An Atomic Scale View of Chirality at Surfaces
Chirality, the property of having left and right forms of the same object, plays a large role in many important areas of biology, chemistry and physics. Ones hands are the classic example of chiral objects. Chirality also occurs on the molecular level and many molecules, including those essential for life, can occur as left-handed or right-handed forms called enantiomers. Perhaps the best-known examples are the amino acids from which proteins are constructed, as well as sugars and DNA. In nature, amino acids appear almost exclusively in their left form, while sugars are present in their right form. This left-right distinction is particularly important in pharmacology, because certain chiral drugs must be only used in one of their forms, either the left or the right, as the “wrong” enantiomer can be toxic. For these reasons molecular chirality has long fascinated scientists, however, the question of how chirality is transferred from single molecules to larger structures is not well understood. For example, the biomineralization that leads to the unidirectional coiled shells of organisms is thought to stem from a fundamental interaction between peptides, proteins, and inorganic crystallite surfaces, but the exact mechanism by which this process occurs is not known. The advent of scanning probes has allowed chirality to be monitored at the single molecule or monolayer level and has opened up the possibility to track enantiospecific interactions and chiral self-assembly with molecular-scale detail.(1-4)
We have studied the self-assembly of simple, model molecules that are achiral in the gas phase, but become chiral when adsorbed on a surface.(1-3) For example, polyaromatic hydrocarbons form stable and reversibly ordered systems on Cu(111) in which the transmission of chirality from single surface-bound molecules to complex 2D chiral architectures can be monitored as a function of molecular packing density and surface temperature. In the case of naphthopyrene, in addition to the point chirality of the surface-bound molecule, the unit cell of the molecular domains was also found to be chiral due to the incommensurate alignment of the molecular rows with respect to the underlying metal lattice. These molecular domains always aggregated in groups of three, all of the same chirality, but with different rotational orientations, forming homochiral “tri-lobe” ensembles. At a larger length scale, these tri-lobe ensembles associated with nearest neighbor tri-lobe units of opposite chirality at lower packing densities before forming an extended array of homochiral tri-lobe ensembles at higher converges. This system displayed chirality at a variety of size scales from the molecular (~1 nm) and domain (~5 nm) to the tri-lobe ensemble (~10 nm) and extended array (>25 nm) levels. The chirality of the tri-lobe ensembles dictated how the overall surface packing occurred and both homo- and heterochiral arrays could be reproducibly and reversibly formed and interchanged as a function of surface coverage. Finally, these chirally templated surfaces displayed remarkable enantiospecificity for additional molecules adsorbed in the second layer. Given their simplicity, reversibility, and rich degree of order, these systems represent an ideal test bed for the investigation of symmetry breaking and the hierarchical transmission of chirality through multiple length scales.

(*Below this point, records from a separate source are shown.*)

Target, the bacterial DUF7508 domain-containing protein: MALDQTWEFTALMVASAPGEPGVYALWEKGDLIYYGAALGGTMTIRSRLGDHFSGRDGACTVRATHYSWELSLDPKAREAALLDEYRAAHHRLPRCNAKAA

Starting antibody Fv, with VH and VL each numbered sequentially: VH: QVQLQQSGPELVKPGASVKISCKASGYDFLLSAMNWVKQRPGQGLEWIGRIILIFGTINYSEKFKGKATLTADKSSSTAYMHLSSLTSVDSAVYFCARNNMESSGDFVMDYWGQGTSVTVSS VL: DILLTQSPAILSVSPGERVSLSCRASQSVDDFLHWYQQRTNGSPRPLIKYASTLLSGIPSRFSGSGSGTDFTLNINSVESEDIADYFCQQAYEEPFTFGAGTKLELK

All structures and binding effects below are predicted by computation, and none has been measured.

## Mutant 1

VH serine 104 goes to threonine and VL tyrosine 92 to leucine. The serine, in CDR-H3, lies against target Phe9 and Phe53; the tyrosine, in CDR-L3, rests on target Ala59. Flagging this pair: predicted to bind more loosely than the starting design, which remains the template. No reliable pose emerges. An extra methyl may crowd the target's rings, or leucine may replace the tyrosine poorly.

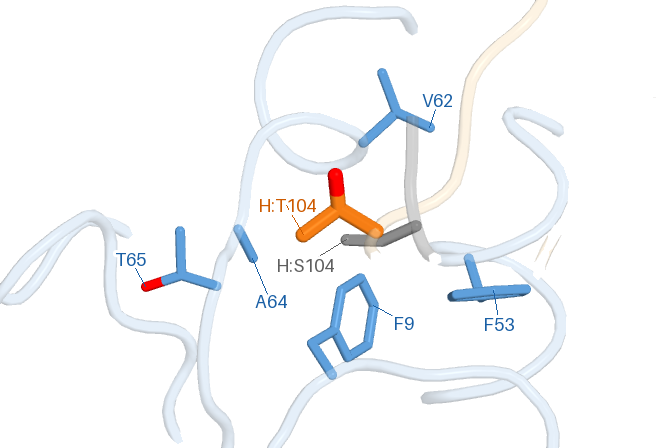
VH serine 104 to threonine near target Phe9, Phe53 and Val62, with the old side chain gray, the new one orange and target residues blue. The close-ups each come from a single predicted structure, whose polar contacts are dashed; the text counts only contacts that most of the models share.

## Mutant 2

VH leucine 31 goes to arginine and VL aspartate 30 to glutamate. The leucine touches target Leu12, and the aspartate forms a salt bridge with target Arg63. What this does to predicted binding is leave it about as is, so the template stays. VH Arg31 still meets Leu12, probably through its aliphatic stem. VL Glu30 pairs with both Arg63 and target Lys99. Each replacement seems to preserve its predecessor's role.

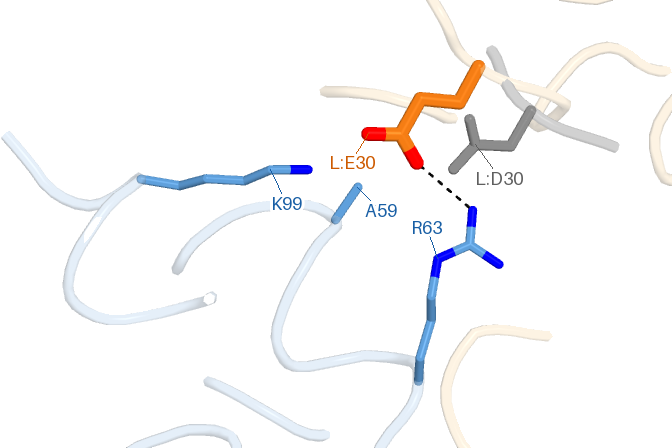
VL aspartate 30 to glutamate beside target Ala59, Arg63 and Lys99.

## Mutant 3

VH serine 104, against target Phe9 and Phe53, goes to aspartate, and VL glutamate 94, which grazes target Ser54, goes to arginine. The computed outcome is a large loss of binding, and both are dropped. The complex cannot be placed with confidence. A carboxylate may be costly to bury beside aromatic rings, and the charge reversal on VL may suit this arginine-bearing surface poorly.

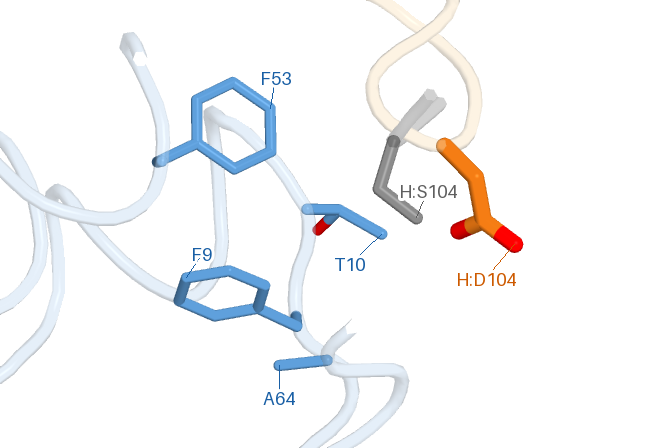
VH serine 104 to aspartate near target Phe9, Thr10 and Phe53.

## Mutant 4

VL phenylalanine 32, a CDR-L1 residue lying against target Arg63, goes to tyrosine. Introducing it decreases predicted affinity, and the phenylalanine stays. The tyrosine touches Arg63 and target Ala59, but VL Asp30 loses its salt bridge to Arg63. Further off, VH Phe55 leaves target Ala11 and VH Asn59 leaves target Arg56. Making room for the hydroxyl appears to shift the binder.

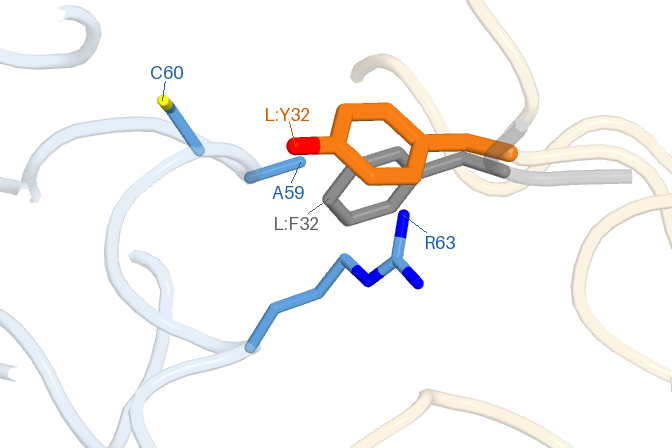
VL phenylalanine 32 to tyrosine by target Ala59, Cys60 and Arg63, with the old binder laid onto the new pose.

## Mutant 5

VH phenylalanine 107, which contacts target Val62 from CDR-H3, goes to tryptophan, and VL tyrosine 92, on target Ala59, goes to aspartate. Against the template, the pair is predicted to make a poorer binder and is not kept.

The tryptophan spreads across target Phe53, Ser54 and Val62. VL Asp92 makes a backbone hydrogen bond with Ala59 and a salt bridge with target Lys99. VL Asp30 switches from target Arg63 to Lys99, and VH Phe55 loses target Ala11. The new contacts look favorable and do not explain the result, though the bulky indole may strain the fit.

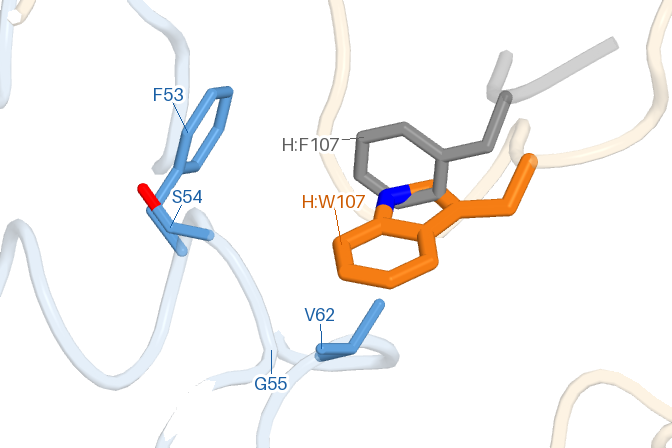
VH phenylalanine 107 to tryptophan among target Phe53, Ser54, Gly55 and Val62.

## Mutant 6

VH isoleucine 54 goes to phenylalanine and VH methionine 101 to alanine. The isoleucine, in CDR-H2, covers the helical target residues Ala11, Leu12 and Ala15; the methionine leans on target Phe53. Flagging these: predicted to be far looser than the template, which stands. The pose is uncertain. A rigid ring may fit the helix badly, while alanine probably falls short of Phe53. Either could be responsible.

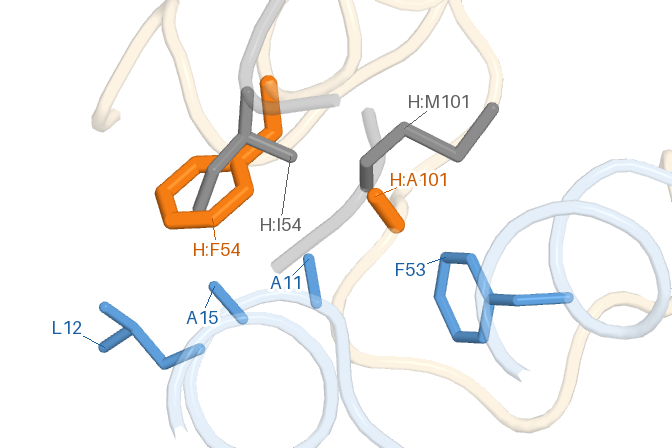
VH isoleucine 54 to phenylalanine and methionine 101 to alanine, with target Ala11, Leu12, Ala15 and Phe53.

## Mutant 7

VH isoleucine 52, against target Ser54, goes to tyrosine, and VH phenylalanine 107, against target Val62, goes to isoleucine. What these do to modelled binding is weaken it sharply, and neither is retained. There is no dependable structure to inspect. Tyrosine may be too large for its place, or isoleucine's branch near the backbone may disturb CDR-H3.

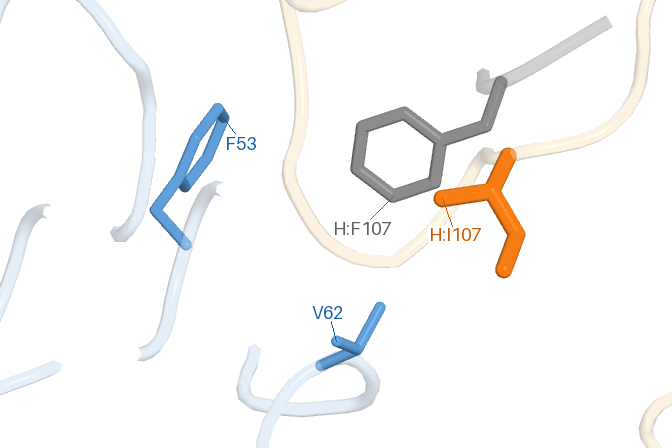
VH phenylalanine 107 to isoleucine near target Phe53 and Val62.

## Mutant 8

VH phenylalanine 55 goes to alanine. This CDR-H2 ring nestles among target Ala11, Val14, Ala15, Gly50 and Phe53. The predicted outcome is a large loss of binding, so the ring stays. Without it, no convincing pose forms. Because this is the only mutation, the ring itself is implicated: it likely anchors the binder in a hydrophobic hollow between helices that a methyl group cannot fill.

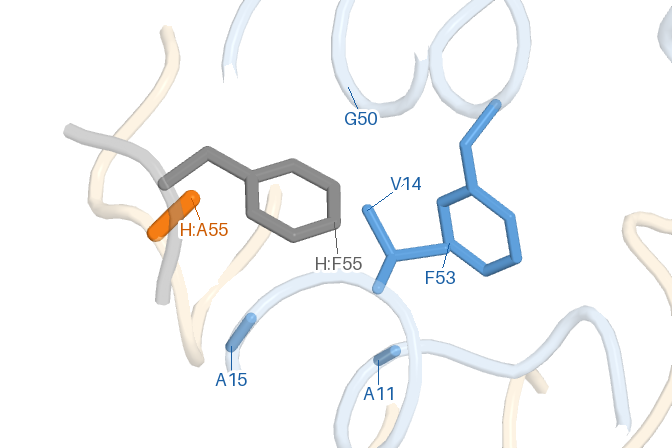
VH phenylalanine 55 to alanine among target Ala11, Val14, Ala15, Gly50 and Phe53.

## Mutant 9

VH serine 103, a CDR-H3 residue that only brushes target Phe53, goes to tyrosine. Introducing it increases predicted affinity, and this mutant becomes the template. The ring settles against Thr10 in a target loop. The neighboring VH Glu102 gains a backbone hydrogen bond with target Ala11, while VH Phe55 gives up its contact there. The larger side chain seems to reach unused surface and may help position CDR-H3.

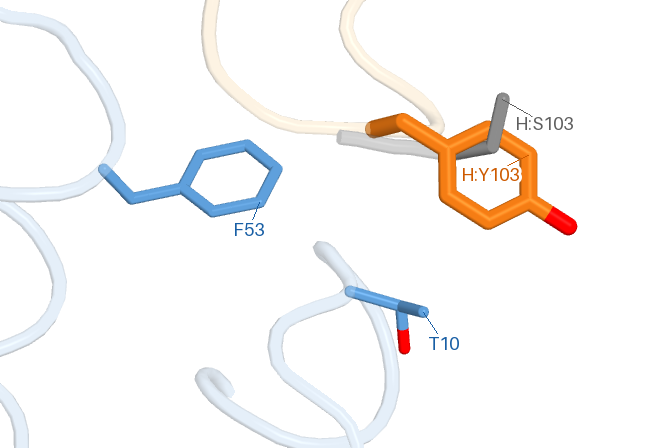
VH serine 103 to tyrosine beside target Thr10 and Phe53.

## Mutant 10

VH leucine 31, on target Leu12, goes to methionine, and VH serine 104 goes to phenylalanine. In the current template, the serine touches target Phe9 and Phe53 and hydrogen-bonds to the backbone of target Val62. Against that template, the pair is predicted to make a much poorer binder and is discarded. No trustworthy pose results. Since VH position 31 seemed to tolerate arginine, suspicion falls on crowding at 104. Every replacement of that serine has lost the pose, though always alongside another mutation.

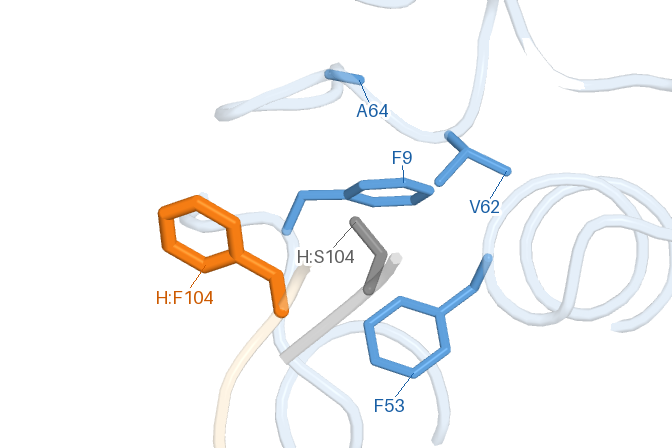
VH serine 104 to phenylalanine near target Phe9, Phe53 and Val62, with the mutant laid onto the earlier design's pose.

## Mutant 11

We have also extended our previous work on symmetric thioether self-assembly to asymmetric thioethers and showed that these monolayers are chiral by virtue of the binding of one of the two pro-chiral lone pairs on the S atom to the Au surface.(3) We find that well ordered domains of butyl methyl sulfide form due to van der Waals interactions between molecules, and that the self-assembly is almost 100% enantiospecific, leading to the growth of large homochiral domains. With future applications in mind, we studied a partially fluorinated analogue and showed that despite this substitution, the same highly enantiospecific assembly leads to similar, well-ordered homochiral domains. We hope to eventually use this type of chiral, dipolar layer for studies of spin polarized electron transmission through organic layers. The fact that asymmetric thioethers are pro-chiral in the gas phase but form enantiomorphic domains when surface adsorbed offers possibilities for the interrogation of chirality at surfaces. Such experiments might involve symmetry breaking, in which small amounts of a chiral ‘‘seed’’ species are introduced to amplify the global single-handed organization of the molecules.
- "Spontaneous Transmission of Chirality through Multiple Length Scales" E. V. Iski, H. L. Tierney, A. D. Jewell and E. C. H. Sykes - Chemistry - A European Journal 2011, 17, 7205 – 7212. [Cover Story]
- "Visualization of Hydrogen Bonding and Associated Chirality in Methanol Hexamers" T. J. Lawton, J. Carrasco, A. E. Baber, A. Michaelides and E. C. H. Sykes - Physical Review Letters 2011, 107, 2561011-2561015.
- "Asymmetric Thioethers as Building Blocks for Chiral Monolayers" A. D. Jewell, H. L. Tierney, O. Zenasni, T. R. Lee and E. C. H. Sykes - Topics in Catalysis 2011, 54, 1357-1367.
- "The real structure of naturally chiral Cu{643}" A. E. Baber, A. J. Gellman, D. S. Sholl and E. C. H. Sykes Journal of Physical Chemistry C 2008, 112, 11086-11089.